September 18, 2010 - 0:0

Turkey aims to treble its trade with Iran in the next five years, the Turkish prime minister has told businessmen at a summit aimed at lowering tariffs between the two countries.

“Our bilateral trade ties have reached $10b. When we remove the barriers to trade between ourselves, when we complete our preferential trade agreement we can reach a bilateral trade volume of $30b in five years,” said Recep Tayyip Erdogan at Thursday’s summit.
Erdogan has cultivated warmer ties with Iran at a time when sanctions imposed by the UN – reinforced by unilateral measures from the U.S. and the European Union – have deterred many governments and companies from doing business with Tehran. The prime minister is pressing Iran to ease access for Turkish business.
Samet Inanir, an adviser at the trade relations board DEIK, said of the $30b trade target: “We should consider Turkey and Iran as if they were France and Germany.”
Turkey argues that sanctions are having no effect on Iran’s nuclear ambitions and diplomacy is the only way to sway Tehran.
Erdogan’s government is committed to implementing the latest round of UN sanctions against Tehran – which it opposed in the Security Council.
But Turkey will not enforce the more wide-ranging U.S. or EU measures.
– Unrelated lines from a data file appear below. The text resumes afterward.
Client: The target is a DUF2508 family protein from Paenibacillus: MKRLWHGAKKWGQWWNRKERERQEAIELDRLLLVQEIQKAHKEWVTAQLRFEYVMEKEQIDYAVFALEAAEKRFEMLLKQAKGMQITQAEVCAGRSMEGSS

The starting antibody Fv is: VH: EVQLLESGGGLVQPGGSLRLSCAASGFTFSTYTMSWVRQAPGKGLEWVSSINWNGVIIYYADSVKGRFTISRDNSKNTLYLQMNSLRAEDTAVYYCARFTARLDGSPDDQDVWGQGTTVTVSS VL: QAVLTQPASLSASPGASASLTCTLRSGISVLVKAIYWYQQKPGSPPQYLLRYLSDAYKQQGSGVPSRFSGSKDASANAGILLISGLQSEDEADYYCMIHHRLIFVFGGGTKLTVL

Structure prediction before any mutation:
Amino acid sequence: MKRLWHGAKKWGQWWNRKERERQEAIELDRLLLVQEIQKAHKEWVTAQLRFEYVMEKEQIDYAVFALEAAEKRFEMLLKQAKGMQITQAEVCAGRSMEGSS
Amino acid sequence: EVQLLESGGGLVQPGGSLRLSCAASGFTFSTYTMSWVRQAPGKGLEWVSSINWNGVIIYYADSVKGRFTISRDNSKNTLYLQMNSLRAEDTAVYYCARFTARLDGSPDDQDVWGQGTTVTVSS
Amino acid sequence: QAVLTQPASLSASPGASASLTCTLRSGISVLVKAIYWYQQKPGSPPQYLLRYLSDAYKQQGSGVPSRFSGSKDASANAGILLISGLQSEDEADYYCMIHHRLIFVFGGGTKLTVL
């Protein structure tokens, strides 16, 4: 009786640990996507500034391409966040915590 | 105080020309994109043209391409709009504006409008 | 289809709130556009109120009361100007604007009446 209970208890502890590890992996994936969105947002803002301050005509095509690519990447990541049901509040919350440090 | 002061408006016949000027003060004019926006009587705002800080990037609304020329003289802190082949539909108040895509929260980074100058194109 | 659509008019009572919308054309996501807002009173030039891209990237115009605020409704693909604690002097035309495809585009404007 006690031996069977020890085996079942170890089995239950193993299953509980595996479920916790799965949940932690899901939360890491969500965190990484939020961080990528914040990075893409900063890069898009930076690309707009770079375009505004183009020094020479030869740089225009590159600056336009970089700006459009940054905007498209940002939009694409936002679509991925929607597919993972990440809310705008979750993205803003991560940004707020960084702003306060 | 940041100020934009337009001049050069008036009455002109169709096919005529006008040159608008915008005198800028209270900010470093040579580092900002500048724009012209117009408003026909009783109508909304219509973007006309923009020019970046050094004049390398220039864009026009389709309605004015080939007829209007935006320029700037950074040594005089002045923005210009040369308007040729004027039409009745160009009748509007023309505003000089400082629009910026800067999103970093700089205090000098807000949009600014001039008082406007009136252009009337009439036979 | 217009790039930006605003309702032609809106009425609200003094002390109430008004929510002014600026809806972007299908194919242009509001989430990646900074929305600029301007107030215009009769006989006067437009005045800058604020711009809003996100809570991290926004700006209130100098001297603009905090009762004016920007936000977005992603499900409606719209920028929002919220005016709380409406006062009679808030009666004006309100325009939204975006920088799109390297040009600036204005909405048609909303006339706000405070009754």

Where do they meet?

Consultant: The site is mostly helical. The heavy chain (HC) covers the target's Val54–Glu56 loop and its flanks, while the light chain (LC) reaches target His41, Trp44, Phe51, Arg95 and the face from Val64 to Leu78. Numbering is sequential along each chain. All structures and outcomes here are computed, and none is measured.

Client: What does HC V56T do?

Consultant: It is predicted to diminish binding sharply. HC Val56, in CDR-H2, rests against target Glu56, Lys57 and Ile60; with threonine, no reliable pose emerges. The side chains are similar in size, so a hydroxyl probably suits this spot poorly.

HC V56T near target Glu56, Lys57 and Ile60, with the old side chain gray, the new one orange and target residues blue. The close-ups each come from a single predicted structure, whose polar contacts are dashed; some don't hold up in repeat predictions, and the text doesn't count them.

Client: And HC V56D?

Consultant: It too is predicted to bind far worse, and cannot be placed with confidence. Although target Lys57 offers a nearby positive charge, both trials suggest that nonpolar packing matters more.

Turkish exports to Iran have risen in recent years, but Iranian sales of natural gas still accounted for 80 percent of the $10b of bilateral trade in 2008.
Many Turkish companies say that prohibitively high tariffs and barriers to investment are bigger obstacles to doing business in Iran than sanctions.
“I promise the obstacles to Turkish merchants will be lifted,” said Mohammad Reza Rahimi, Iran’s first vice-president.